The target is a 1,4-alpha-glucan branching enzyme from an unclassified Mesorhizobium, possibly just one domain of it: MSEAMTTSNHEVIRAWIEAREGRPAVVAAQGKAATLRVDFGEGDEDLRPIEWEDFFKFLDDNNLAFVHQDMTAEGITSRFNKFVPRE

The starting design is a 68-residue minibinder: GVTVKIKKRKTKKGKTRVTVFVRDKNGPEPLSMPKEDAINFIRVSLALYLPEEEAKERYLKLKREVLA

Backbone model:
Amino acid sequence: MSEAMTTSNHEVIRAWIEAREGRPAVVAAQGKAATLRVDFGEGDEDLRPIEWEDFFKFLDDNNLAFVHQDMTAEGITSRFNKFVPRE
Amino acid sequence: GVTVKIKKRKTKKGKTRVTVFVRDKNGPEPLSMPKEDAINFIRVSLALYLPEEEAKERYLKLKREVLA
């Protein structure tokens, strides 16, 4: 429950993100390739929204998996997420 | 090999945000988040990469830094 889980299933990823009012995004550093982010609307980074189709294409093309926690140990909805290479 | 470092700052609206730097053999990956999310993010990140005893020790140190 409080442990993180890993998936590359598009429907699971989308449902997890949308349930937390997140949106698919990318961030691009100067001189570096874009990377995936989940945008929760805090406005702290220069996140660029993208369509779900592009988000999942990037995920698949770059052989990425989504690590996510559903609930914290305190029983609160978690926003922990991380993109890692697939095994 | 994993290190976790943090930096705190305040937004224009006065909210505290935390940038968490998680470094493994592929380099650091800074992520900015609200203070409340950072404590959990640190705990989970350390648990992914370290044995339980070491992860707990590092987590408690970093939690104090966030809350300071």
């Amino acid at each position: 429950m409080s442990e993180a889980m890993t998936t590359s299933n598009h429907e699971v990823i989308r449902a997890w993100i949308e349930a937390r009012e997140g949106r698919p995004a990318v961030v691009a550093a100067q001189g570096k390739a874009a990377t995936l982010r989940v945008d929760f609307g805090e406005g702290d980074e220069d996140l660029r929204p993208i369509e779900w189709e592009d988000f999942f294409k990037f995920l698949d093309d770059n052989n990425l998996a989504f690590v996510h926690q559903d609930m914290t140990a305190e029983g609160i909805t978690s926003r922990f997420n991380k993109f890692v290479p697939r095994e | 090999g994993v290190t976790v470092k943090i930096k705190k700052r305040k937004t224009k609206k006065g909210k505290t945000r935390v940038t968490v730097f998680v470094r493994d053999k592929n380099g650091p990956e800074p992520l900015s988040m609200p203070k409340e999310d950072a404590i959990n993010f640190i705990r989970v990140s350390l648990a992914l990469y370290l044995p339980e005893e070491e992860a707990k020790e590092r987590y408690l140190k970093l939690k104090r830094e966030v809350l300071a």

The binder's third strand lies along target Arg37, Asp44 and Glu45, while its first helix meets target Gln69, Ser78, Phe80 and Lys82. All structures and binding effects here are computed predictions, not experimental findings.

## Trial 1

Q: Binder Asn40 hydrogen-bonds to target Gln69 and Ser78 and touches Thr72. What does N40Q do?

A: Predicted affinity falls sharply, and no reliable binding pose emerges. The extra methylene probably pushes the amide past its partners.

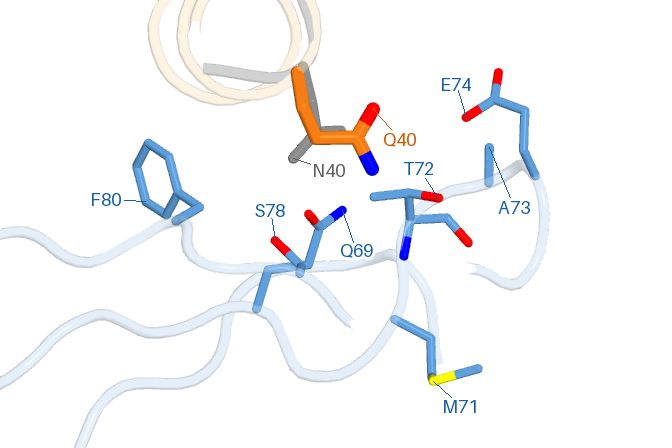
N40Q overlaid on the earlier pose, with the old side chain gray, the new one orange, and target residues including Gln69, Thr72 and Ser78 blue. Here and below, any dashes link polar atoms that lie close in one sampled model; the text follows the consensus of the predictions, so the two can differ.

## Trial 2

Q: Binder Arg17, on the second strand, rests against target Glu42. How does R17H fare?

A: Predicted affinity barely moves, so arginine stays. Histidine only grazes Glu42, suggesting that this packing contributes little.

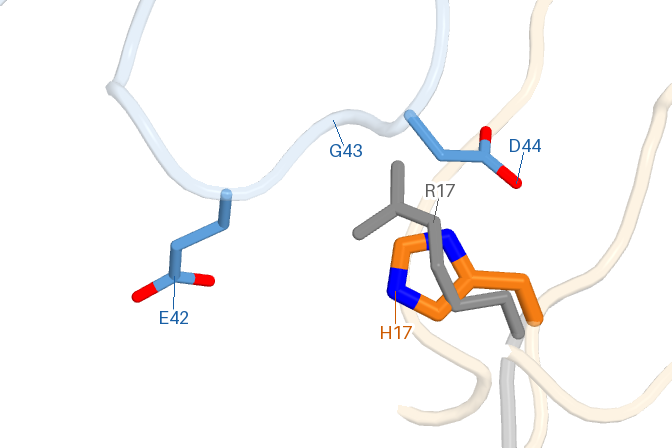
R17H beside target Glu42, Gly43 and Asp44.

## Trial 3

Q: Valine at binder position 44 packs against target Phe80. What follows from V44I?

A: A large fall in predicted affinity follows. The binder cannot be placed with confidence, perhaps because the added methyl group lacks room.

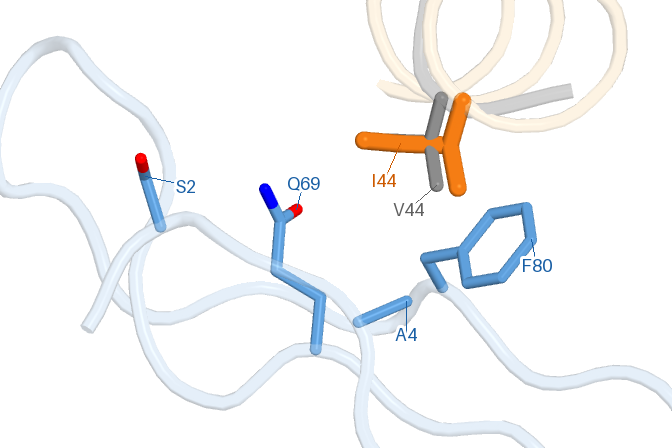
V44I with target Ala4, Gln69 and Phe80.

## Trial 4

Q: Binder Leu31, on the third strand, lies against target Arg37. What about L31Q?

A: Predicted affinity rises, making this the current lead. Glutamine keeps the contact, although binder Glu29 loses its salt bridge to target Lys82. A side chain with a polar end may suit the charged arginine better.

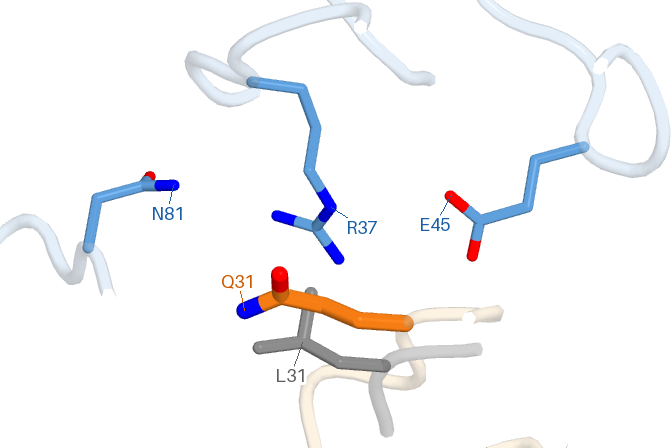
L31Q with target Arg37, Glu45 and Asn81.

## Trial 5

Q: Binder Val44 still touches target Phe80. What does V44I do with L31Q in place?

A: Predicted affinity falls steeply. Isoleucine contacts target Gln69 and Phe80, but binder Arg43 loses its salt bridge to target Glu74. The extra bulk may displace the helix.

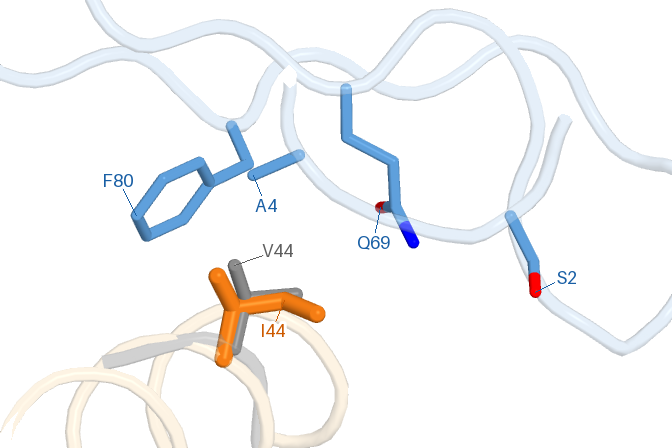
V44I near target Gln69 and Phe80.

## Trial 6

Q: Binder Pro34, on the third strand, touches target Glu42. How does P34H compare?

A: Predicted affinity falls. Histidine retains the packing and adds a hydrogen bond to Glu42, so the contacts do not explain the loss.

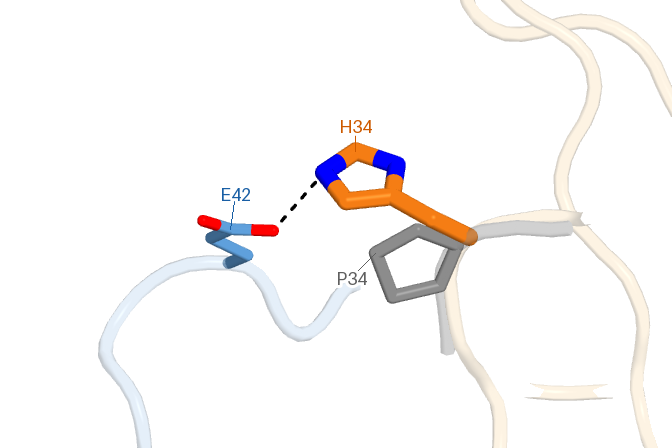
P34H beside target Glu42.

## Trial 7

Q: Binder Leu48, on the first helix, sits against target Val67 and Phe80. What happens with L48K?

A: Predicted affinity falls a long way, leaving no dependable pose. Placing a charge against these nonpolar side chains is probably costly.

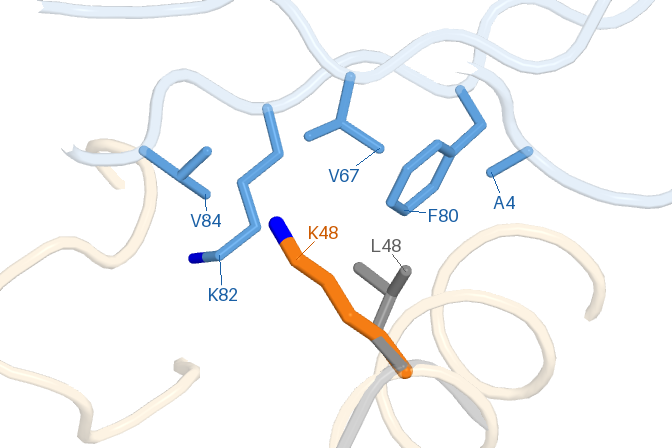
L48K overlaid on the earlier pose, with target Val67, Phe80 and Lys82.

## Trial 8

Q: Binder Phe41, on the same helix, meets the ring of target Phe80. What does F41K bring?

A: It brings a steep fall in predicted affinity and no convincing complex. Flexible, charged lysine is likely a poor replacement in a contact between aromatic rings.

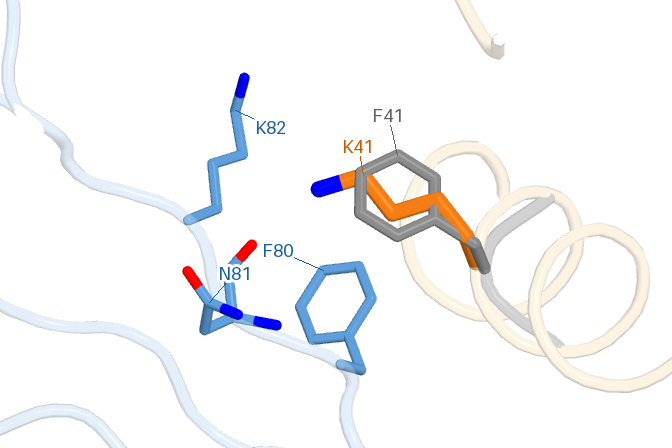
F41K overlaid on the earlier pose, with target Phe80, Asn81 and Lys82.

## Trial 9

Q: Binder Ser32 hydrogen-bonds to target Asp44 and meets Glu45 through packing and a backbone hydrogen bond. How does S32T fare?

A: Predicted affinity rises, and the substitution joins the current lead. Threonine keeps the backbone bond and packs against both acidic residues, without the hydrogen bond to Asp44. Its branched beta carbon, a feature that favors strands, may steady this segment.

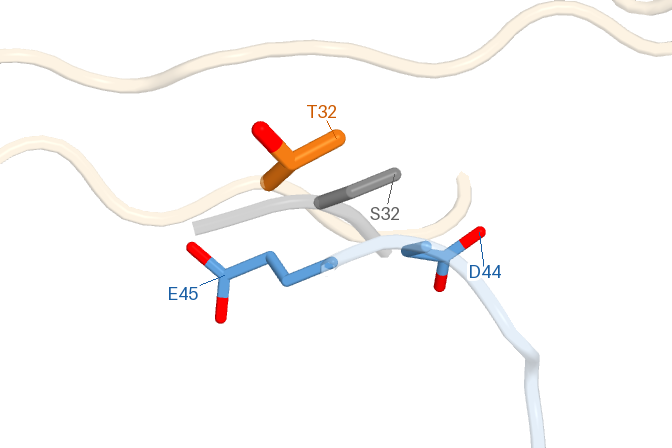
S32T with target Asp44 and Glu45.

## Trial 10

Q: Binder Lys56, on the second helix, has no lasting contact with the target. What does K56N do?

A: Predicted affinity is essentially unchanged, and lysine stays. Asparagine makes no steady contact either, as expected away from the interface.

-------

What this task involves
Where a line of the entries contains the word "salt", copy that line.

Task result
A: Predicted affinity rises, making this the current lead. Glutamine keeps the contact, although binder Glu29 loses its salt bridge to target Lys82. A side chain with a polar end may suit the charged arginine better.
A: Predicted affinity falls steeply. Isoleucine contacts target Gln69 and Phe80, but binder Arg43 loses its salt bridge to target Glu74. The extra bulk may displace the helix.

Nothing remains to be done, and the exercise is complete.